ASSIGNMENT:
From the material below, copy exactly the lines beginning with the one that contains "In E8I/A15R, the" and ending with the one that contains "L19K and L16M"; the pictures stay out.

###

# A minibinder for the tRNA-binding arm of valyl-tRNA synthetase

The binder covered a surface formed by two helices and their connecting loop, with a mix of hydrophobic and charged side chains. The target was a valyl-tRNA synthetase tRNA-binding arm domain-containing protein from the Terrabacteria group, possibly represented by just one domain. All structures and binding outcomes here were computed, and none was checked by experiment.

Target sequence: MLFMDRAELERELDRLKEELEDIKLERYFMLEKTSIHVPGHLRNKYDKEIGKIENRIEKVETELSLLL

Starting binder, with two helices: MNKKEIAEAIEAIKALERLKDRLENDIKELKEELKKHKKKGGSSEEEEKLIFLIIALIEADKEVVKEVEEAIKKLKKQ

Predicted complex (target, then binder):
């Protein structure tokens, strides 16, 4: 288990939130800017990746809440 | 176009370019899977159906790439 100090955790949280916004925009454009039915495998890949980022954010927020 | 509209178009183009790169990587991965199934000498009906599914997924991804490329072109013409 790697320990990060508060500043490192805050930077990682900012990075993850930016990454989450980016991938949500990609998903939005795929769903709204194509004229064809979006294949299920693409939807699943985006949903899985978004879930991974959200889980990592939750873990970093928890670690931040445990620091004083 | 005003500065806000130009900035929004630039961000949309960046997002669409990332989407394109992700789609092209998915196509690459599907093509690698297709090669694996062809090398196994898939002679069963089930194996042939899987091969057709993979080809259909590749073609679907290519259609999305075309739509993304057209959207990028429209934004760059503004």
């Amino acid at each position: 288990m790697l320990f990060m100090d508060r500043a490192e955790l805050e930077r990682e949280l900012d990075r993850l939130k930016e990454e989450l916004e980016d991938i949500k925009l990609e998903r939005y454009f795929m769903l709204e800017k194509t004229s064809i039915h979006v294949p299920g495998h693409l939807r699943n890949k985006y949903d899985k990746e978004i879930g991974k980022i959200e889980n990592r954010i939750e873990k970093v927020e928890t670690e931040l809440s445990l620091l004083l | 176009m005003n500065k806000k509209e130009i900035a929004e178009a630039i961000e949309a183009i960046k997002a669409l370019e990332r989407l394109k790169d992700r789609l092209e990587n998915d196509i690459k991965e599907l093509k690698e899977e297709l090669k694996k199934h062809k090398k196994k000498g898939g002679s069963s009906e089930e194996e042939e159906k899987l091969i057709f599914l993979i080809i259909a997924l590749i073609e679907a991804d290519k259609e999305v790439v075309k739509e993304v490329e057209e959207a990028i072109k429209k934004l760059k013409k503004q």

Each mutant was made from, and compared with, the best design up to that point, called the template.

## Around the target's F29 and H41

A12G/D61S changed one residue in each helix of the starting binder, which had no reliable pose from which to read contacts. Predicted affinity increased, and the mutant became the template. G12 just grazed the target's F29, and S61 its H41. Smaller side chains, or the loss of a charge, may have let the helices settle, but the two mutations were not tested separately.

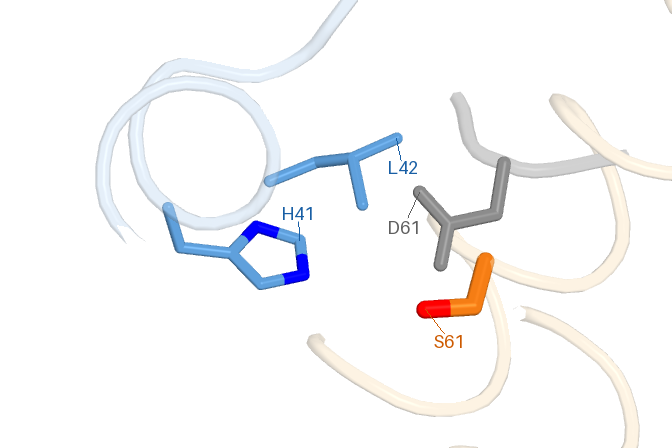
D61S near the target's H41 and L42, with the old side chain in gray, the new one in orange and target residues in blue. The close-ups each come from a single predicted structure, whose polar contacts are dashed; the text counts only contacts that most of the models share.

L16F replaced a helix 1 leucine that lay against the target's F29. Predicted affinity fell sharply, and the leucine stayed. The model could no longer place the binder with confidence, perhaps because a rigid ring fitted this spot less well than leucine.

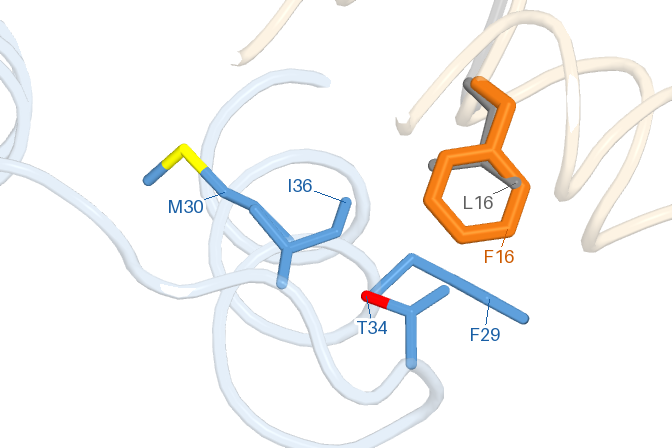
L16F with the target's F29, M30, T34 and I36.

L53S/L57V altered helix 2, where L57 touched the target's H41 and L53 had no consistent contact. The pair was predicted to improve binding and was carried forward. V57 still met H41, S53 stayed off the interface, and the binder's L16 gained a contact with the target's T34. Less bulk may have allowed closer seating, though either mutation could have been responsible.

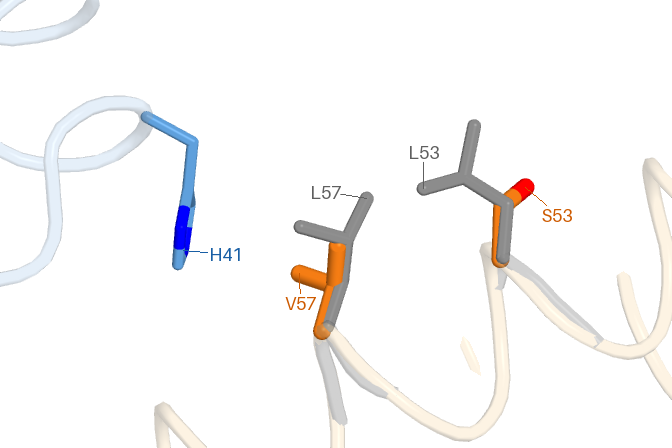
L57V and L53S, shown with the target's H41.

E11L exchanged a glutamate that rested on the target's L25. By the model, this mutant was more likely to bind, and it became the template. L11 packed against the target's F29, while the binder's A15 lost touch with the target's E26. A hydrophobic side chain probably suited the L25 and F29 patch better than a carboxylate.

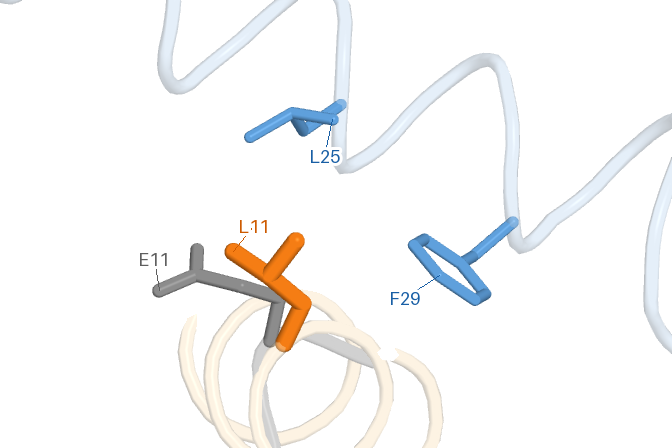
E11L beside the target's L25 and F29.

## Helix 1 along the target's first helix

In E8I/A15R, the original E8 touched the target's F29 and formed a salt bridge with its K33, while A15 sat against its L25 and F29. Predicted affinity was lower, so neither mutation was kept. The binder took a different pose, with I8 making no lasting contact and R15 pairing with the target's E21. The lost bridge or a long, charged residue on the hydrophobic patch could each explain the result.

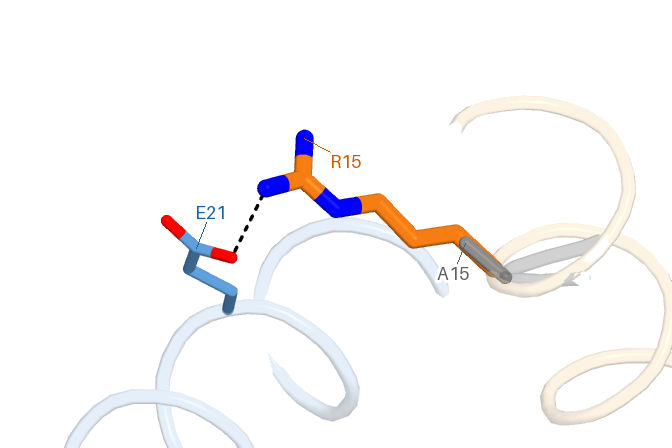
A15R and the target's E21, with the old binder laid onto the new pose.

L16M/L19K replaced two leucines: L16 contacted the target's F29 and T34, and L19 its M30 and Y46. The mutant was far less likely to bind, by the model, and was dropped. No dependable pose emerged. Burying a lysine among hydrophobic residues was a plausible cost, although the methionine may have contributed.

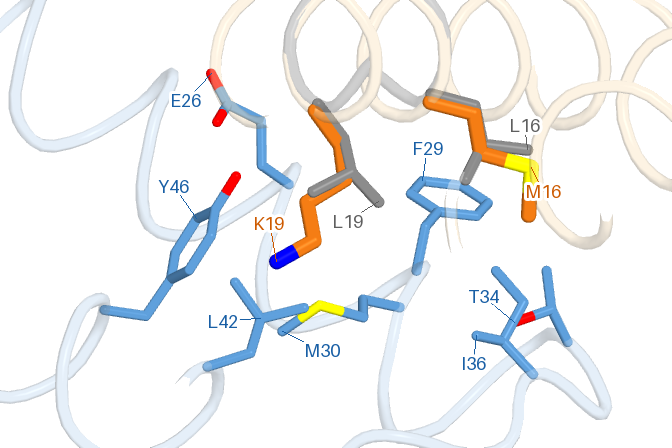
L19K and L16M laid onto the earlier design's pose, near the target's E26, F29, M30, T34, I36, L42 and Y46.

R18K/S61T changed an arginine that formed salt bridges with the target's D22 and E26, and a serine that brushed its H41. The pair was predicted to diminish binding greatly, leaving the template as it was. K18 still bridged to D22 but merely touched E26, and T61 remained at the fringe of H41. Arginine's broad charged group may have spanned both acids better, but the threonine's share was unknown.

###

WRITTEN REPLY:
In E8I/A15R, the original E8 touched the target's F29 and formed a salt bridge with its K33, while A15 sat against its L25 and F29. Predicted affinity was lower, so neither mutation was kept. The binder took a different pose, with I8 making no lasting contact and R15 pairing with the target's E21. The lost bridge or a long, charged residue on the hydrophobic patch could each explain the result.

A15R and the target's E21, with the old binder laid onto the new pose.

L16M/L19K replaced two leucines: L16 contacted the target's F29 and T34, and L19 its M30 and Y46. The mutant was far less likely to bind, by the model, and was dropped. No dependable pose emerged. Burying a lysine among hydrophobic residues was a plausible cost, although the methionine may have contributed.

L19K and L16M laid onto the earlier design's pose, near the target's E26, F29, M30, T34, I36, L42 and Y46.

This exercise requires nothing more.